Jika di kota-kota besar sudah banyak bantuan yang diberikan oleh
pemerintah maupun para relawan, maka lain halnya dengan anak-anak yang
berada di desa-desa terpencil yang ada di sudut Indonesia. Mereka seperti harus
berjuang sendiri atas apa yang seharusnya telah dijamin bagi mereka. Perjuangan
mereka untuk hanya bisa menikmati nyamannya belajar dalam ruang kelas bukan
hanya omong kosong belaka. Benar adanya jika kalian pernah melihat berita di
media cetak maupun media elektronik yang mengabarkan bahwa bagi anak-anak
di desa-desa terpencil untuk sampai di ruang kelas mereka saja mereka harus
menempuh jalan yang entah berapa kilo jaraknya. Tidak cukup sampai disitu,
mereka juga harus menyebrangi sungai dengan sampan, dengan jembatan yang
tak layak pakai, dan entah aral apa lagi yang melintang di depan mata. Arus yang
deras tak ciutkan tekad. Predator penghuni rawa tak goyahkan semangat.

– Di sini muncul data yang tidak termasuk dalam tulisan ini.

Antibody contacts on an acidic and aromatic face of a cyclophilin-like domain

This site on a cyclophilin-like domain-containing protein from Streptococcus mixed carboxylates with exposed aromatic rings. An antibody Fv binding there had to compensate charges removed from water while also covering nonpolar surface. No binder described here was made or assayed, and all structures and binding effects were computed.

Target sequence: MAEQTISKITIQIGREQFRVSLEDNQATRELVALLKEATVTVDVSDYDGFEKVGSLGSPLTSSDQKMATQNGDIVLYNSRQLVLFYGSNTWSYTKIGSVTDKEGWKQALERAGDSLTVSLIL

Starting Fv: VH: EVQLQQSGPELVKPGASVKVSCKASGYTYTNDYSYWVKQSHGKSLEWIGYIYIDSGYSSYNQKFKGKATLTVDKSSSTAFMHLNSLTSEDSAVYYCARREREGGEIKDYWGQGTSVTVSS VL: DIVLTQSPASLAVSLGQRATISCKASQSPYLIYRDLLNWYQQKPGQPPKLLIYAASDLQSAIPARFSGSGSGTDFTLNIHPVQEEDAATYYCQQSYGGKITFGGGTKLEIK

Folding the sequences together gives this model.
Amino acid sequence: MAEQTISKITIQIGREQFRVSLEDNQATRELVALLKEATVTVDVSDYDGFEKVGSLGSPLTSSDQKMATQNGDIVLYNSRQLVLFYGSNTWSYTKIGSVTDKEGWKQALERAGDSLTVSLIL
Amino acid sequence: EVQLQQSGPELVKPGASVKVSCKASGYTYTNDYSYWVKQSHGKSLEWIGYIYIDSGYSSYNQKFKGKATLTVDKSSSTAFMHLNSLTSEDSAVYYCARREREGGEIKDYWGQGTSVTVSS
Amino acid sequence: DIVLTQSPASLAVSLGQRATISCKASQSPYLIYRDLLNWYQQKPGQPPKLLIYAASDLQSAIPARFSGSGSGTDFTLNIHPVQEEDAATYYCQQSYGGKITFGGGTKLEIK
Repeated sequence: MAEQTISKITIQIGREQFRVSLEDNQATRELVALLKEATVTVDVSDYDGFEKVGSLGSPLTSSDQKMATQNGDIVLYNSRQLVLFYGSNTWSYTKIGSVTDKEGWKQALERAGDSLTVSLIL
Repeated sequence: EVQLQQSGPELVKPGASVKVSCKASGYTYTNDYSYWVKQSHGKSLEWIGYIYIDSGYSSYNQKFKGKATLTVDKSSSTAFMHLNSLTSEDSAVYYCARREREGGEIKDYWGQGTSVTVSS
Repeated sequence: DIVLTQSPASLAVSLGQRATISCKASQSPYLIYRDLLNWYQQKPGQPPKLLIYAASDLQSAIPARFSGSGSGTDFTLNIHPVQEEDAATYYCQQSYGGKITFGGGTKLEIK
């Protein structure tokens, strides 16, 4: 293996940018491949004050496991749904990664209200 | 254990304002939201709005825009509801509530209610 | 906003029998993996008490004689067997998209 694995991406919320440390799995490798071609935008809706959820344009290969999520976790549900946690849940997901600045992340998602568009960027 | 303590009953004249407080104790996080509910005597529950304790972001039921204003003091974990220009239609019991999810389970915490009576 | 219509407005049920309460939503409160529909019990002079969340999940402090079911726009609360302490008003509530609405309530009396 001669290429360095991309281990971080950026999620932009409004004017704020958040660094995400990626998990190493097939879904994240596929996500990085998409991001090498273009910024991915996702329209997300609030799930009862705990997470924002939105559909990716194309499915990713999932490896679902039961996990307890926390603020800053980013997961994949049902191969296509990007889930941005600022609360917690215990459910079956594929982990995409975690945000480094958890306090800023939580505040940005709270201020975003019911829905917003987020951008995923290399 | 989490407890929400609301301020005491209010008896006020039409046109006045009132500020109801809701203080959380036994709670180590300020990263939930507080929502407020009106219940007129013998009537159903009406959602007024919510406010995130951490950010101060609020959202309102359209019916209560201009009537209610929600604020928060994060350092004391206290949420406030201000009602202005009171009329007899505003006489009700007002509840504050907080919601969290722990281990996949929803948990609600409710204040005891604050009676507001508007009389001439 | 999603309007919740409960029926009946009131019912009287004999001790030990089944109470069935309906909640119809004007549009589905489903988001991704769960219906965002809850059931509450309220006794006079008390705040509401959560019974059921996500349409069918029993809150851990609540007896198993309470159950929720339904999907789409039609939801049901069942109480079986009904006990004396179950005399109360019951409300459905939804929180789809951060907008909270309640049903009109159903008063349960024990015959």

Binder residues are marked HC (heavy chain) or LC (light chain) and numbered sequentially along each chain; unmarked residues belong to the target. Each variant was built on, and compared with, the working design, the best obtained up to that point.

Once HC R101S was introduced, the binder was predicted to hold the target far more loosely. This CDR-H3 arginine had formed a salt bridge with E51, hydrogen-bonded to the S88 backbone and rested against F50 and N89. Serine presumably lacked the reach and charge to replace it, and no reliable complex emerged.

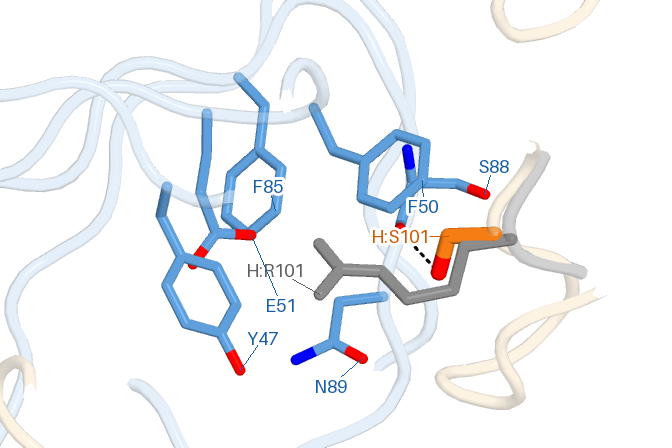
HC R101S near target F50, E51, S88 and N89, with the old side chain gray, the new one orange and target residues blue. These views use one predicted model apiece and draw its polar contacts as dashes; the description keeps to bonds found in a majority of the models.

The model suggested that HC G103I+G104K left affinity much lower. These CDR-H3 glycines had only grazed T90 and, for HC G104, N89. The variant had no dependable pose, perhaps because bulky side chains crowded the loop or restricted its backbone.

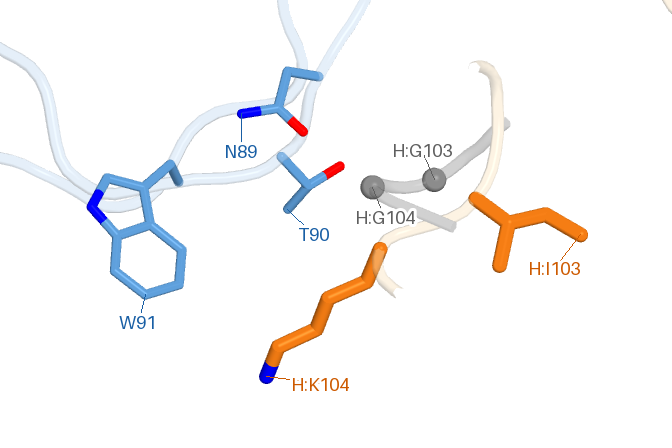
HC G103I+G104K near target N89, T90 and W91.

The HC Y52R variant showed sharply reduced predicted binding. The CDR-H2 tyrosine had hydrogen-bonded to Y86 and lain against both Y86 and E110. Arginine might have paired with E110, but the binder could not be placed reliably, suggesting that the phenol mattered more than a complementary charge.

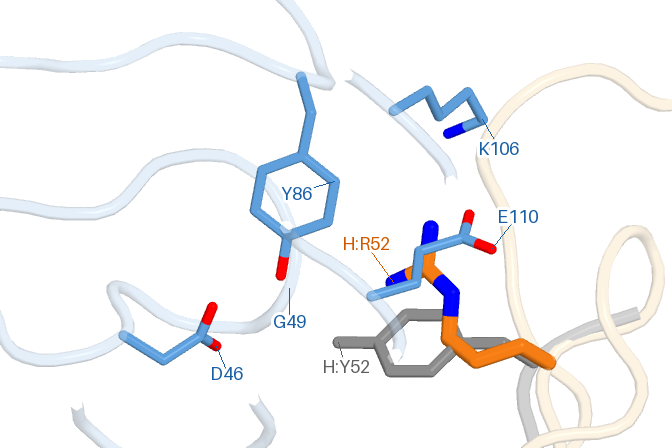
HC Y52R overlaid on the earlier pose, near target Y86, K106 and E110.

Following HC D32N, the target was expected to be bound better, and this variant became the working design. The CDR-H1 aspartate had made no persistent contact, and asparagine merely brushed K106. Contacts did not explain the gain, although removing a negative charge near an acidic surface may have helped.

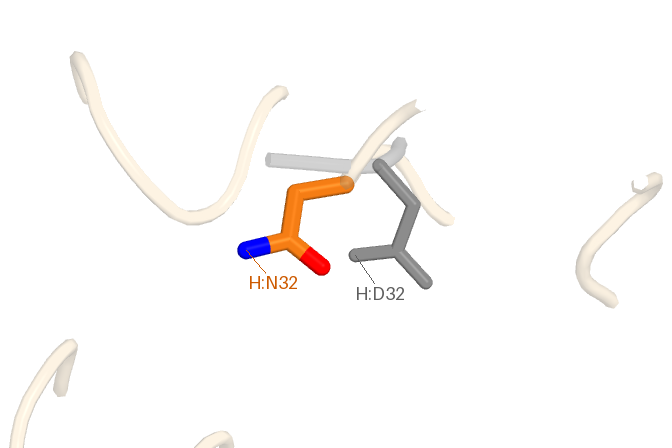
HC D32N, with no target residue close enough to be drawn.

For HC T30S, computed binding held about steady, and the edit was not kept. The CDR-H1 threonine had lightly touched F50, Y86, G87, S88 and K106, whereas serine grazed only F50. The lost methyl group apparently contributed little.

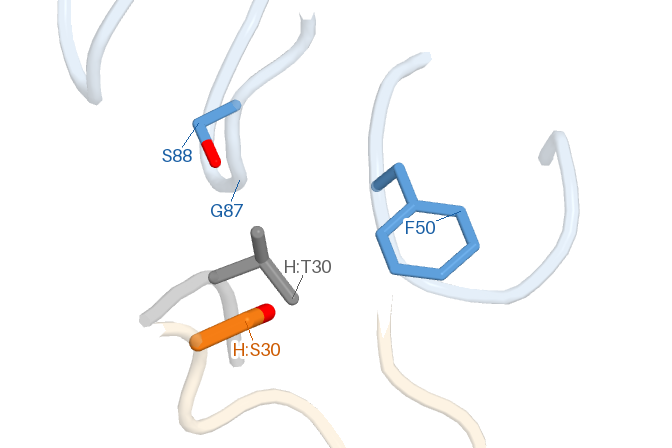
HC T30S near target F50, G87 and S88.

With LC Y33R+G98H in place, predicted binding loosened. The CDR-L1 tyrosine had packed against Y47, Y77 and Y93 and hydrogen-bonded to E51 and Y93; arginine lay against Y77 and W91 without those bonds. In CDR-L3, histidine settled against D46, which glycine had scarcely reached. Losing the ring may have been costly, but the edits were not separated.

Berangkat sebelum fajar datang dari ufuk timur, membawa obor sebagai satusatunya kawan yang temani dalam gelap. Merekalah para ksatria masa depan. Tak
muluk yang mereka harapkan. Mereka hanya butuh tuntunan seorang pahlawan
tanpa tanda jasa untuk dapat membuka jendela dunia. Untuk mendapat kehidupan
yang lebih layak, kehidupan yang lebih baik.
Kita sebagai penerus bangsa seharusnya mulai singsingkan lengan,
tegakkan badan, perkuat barisan untuk maju memerangi apa yang menjadi musuh
bangsa. Membawa indonesia ke gerbang kemerdekaan yang hakiki. Persamaan
hak, dari ujung Sabang sampai ujung Merauke. Tak ada yang membedakan.
Perbatasan dirapikan, penuhi hak-hak para pejuang tanah kelahiran. Kita bisa jika
bersatu. Wujudkan Indonesia yang peduli kesetaraan hak, tanpa memandang
agama, ras dan status sosial ekonomi. Indonesia, bisa!